Well, so far this framework applies to only 73 of the poorest countries in the world.
It should be expanded, it should cover other highly indebted countries, also vulnerable lower-middle-income countries.
Solution 4,
Promote alternatives to borrowing: lower-income countries face major public financing shortfalls even for basic public needs like health care and education.
Studies say if these countries improve tax collection, they can reduce the need for borrowing more.
Solution 5,
Increase Accountability and transparency both for borrowers and lenders.
For instance, the world bank has often raised concerns over the terms of lending by Chinese creditors.
A 2021 study found that Chinese contracts include unusual confidentiality clauses, no secret there.
They allow the lenders to influence the borrower’s domestic and foreign policies, Sri Lanka is a classic example. It let China dictate domestic policy in return for money and this needs to end.

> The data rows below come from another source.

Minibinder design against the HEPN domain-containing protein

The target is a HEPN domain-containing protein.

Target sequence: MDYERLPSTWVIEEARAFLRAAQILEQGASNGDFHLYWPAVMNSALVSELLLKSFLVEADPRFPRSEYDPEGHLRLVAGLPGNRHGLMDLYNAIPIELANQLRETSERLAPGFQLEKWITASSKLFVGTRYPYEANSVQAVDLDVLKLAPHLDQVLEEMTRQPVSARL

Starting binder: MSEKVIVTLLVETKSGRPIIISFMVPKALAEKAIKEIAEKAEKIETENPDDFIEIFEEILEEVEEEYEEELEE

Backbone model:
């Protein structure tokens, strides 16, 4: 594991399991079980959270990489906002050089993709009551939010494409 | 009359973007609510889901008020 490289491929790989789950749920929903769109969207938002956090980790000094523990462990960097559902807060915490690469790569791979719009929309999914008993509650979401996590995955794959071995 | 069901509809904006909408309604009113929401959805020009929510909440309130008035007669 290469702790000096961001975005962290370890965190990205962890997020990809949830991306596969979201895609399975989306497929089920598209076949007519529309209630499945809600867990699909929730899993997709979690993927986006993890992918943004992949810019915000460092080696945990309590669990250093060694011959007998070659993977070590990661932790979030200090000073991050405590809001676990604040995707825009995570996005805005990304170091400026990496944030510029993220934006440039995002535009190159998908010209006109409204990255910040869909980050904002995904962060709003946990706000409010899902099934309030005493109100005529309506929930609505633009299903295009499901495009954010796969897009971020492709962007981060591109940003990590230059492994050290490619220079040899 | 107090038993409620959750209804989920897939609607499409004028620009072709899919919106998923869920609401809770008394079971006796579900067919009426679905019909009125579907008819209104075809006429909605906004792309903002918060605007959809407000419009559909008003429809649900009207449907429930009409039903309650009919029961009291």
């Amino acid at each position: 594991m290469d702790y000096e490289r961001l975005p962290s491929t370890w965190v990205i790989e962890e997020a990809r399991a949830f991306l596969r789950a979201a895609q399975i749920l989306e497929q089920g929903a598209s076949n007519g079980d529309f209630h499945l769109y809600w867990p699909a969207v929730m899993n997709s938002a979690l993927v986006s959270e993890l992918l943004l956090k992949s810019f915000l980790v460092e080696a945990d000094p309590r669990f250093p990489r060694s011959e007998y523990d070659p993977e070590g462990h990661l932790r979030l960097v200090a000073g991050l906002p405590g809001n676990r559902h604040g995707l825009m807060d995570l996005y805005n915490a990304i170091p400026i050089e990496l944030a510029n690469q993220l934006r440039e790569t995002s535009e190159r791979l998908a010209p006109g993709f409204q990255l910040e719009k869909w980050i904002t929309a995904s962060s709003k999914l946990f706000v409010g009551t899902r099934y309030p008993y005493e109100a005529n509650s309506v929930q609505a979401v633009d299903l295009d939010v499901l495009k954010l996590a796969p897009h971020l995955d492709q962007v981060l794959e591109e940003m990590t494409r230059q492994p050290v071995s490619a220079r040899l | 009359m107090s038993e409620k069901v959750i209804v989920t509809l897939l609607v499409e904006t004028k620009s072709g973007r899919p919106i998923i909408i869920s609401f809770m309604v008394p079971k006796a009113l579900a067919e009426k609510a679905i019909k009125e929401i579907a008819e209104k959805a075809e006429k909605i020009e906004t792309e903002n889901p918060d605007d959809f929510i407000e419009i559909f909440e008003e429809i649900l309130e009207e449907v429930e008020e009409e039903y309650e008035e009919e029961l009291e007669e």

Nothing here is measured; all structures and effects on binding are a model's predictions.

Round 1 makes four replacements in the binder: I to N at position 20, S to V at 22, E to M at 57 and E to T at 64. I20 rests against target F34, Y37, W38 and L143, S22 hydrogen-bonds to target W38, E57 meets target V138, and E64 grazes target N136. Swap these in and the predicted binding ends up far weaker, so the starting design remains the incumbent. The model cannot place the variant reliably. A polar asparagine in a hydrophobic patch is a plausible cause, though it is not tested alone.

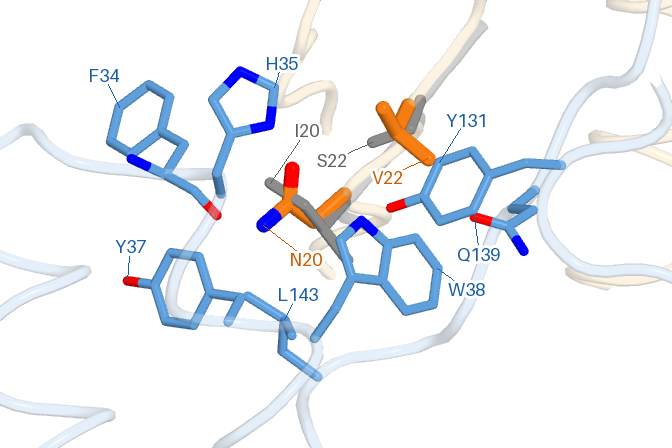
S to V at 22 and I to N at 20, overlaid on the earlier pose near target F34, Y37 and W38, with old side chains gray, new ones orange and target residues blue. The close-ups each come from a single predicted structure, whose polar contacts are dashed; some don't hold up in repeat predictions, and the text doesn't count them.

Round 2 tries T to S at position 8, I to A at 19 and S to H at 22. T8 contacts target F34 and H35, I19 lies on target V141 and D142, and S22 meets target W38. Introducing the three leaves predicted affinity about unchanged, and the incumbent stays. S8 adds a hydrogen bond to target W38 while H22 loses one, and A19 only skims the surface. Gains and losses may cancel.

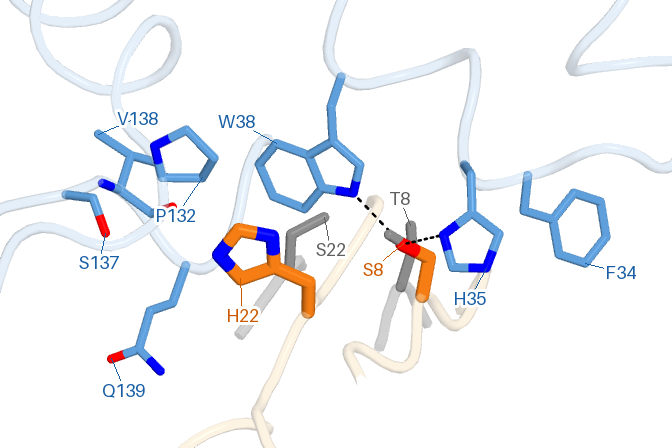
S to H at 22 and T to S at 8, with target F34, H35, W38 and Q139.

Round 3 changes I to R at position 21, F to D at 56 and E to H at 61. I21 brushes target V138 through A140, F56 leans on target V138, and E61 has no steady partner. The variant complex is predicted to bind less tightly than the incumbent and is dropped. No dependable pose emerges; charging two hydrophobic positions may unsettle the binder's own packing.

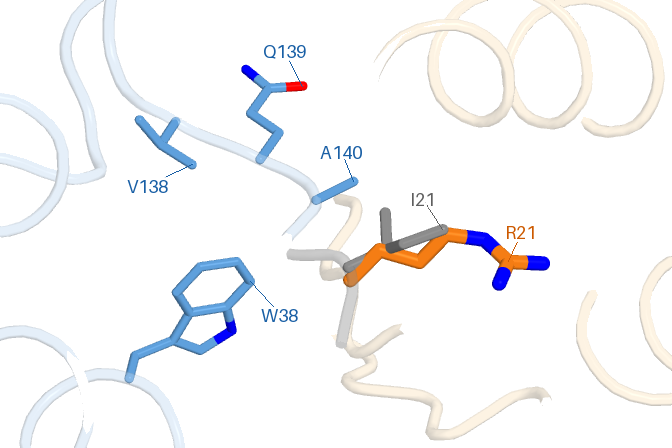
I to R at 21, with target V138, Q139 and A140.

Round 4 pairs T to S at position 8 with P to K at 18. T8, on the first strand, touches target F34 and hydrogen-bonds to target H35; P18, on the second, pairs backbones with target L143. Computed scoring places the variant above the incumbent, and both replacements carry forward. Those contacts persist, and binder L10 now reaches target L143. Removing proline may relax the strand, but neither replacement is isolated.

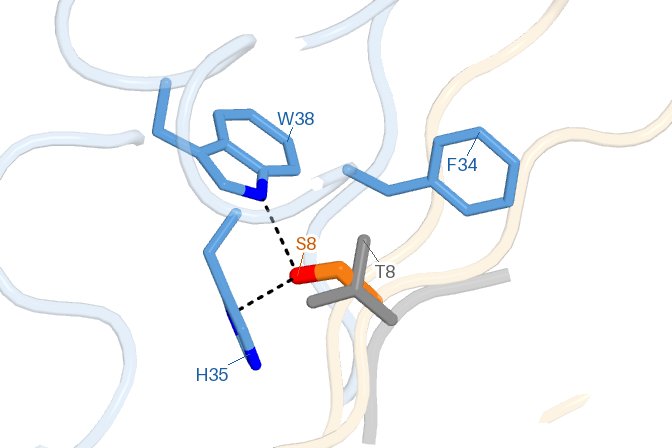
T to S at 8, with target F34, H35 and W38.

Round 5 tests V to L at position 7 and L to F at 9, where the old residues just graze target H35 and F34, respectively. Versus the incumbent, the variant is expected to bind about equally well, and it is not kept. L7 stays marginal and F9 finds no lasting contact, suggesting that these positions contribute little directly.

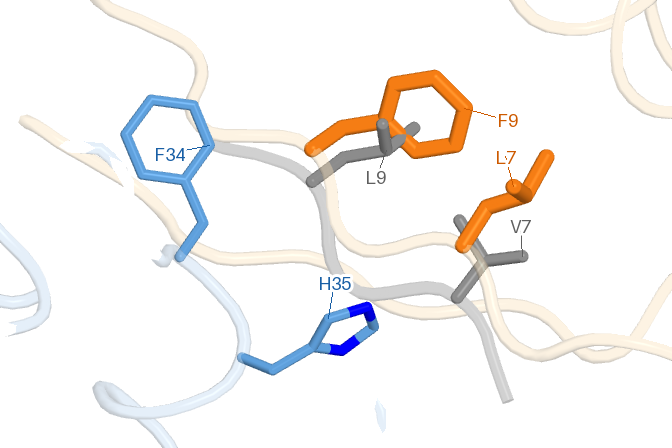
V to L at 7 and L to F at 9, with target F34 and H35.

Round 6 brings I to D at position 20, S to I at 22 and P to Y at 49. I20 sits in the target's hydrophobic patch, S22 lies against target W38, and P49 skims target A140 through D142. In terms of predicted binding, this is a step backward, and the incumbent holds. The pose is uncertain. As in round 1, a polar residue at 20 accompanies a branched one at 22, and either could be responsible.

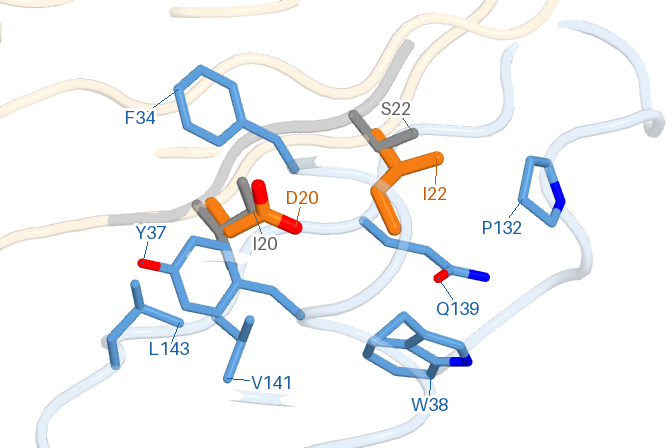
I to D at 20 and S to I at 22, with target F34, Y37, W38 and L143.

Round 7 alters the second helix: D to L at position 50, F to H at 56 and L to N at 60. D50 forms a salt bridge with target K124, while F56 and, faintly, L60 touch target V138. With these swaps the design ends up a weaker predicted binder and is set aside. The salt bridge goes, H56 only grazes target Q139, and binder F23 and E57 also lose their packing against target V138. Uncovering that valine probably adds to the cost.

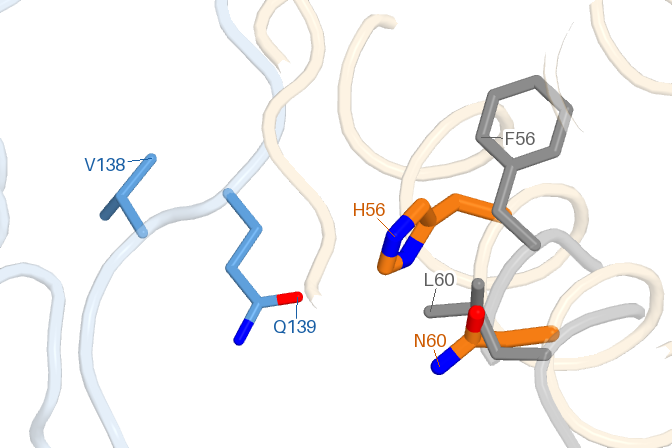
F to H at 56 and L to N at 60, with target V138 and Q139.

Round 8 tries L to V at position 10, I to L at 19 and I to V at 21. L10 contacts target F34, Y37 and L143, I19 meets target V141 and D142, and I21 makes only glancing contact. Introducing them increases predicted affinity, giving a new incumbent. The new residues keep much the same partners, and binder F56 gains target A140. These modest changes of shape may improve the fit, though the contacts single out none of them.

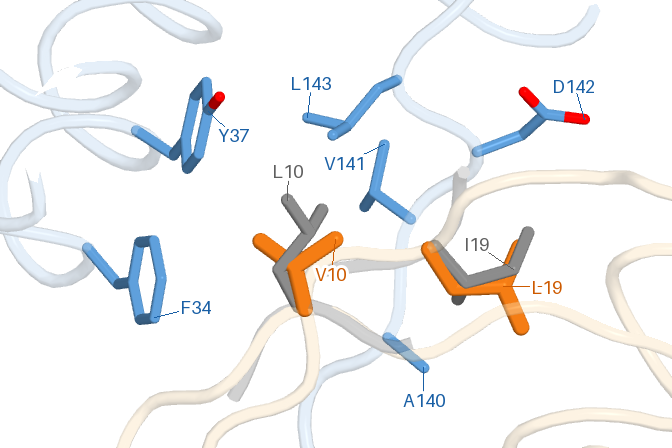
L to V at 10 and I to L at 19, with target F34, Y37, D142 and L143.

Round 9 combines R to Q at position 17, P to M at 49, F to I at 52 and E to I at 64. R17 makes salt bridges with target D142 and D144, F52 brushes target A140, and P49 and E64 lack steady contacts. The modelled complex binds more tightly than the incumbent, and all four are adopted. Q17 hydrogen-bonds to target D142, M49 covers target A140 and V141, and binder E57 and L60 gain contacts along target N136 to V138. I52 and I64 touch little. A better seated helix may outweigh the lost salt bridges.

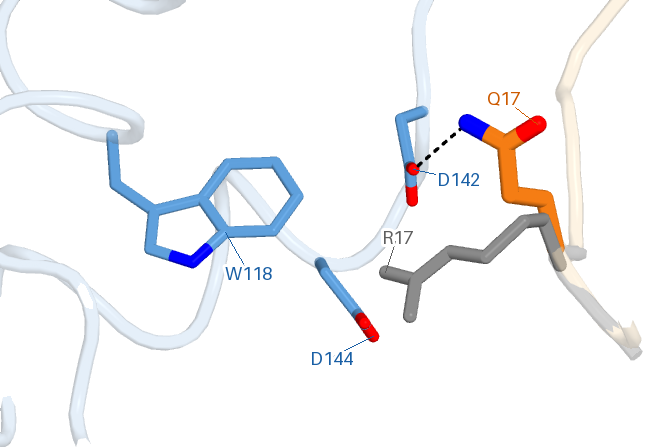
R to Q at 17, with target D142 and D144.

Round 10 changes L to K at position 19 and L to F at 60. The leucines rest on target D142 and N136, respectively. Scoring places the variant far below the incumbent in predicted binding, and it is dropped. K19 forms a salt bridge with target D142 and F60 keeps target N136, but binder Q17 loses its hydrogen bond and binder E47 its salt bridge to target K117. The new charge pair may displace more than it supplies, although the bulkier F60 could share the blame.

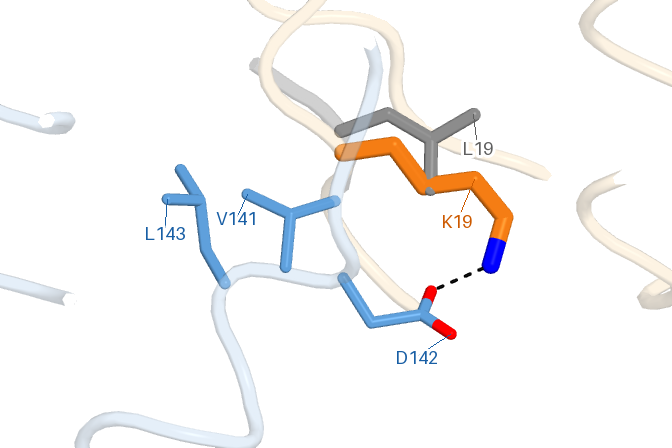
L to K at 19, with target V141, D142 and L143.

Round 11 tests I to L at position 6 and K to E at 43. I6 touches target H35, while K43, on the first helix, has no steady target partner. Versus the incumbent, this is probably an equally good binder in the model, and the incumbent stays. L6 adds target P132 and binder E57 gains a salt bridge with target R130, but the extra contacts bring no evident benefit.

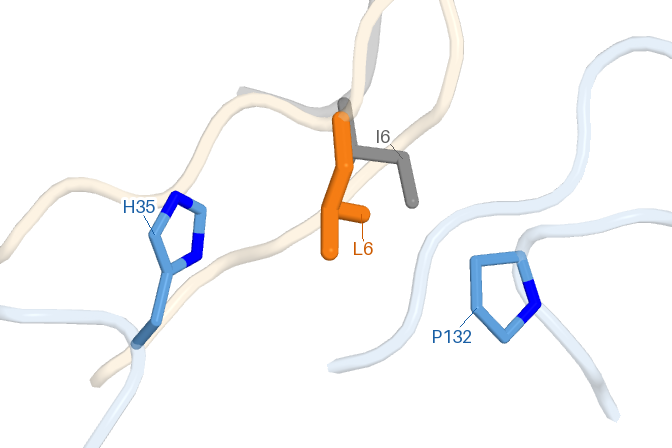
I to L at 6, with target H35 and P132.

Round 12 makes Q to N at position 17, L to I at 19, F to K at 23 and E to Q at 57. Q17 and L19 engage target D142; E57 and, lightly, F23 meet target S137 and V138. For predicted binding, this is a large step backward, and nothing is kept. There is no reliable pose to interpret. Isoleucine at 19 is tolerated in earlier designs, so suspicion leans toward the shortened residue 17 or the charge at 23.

We need a framework that protects countries from falling into debt traps laid by the like of China.
For far too long the world has looked the other way, debt crisis in developing economies is now a security issue.
Reliefs come too little and too late and this must change, we need preemptive action, an approach that prevents such crises.
This is the biggest lesson from the pandemic, any crisis can have a domino effect, and a small event in a far-off land can trigger an unstoppable chain reaction so Sri Lanka may just be the beginning and there is no saying where it ends.